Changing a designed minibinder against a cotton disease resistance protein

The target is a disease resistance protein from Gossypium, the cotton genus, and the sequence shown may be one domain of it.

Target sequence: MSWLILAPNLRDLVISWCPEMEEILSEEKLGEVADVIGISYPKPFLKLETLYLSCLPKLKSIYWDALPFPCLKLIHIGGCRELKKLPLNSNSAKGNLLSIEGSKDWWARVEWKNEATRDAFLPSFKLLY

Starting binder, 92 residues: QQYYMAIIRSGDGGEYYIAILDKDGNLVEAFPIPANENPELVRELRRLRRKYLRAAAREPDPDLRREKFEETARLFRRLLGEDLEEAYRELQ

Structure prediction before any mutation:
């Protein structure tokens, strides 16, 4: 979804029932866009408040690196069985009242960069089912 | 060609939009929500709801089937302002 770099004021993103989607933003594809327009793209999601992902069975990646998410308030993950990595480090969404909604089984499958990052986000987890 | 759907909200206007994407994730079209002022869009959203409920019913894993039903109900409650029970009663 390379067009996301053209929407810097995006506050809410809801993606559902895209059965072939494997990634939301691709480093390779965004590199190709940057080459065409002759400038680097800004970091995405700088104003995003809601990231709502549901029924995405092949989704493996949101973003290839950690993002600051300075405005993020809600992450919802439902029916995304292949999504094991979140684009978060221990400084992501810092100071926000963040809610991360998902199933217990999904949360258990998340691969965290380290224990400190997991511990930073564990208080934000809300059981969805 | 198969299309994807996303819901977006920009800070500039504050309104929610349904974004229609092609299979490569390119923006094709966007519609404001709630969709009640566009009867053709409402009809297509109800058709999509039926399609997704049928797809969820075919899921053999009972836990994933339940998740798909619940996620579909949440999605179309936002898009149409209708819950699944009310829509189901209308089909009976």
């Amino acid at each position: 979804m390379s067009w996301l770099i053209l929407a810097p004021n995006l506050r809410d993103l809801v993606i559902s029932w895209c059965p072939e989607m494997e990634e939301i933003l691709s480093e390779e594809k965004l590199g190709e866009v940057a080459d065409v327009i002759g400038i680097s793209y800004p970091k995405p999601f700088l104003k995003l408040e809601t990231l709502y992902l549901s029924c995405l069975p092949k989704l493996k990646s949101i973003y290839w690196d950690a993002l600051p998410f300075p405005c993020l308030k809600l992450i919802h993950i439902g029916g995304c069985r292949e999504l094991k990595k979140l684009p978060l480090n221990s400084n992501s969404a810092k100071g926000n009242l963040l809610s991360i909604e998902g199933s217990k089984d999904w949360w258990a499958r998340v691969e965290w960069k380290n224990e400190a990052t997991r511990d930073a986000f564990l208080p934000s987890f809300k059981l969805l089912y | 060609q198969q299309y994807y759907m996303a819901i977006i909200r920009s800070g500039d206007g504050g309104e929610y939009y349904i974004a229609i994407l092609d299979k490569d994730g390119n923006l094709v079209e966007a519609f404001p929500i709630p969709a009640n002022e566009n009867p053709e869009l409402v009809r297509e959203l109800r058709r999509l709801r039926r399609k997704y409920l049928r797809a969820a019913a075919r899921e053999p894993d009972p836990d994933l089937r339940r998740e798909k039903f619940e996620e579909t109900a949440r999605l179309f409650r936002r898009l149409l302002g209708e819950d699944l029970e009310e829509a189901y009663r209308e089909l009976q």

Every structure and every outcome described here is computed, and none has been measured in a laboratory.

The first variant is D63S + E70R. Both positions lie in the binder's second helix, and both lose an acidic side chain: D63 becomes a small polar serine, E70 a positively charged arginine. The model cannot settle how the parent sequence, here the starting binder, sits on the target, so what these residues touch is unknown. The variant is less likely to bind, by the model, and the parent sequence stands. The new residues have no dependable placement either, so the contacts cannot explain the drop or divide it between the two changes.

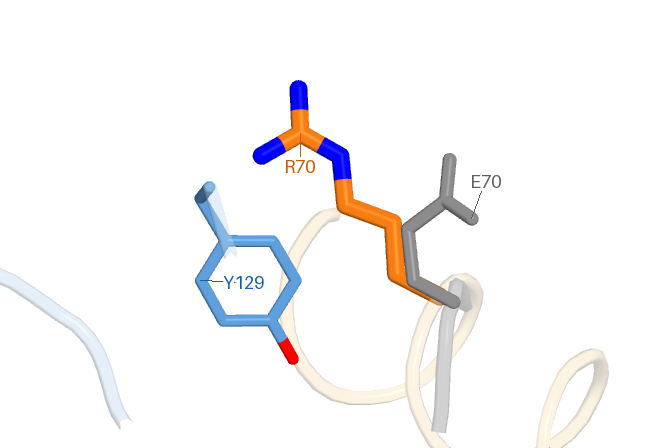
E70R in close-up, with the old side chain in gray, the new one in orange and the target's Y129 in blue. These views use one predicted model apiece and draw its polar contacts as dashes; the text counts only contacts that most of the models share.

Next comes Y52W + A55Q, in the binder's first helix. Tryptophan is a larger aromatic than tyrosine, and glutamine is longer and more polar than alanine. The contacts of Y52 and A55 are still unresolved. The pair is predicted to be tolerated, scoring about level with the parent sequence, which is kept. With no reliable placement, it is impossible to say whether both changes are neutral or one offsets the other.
#####
WORK REQUEST: Read the entries and show each line that mentions "here".

RESPONSE AREA:
Every structure and every outcome described here is computed, and none has been measured in a laboratory.
The first variant is D63S + E70R. Both positions lie in the binder's second helix, and both lose an acidic side chain: D63 becomes a small polar serine, E70 a positively charged arginine. The model cannot settle how the parent sequence, here the starting binder, sits on the target, so what these residues touch is unknown. The variant is less likely to bind, by the model, and the parent sequence stands. The new residues have no dependable placement either, so the contacts cannot explain the drop or divide it between the two changes.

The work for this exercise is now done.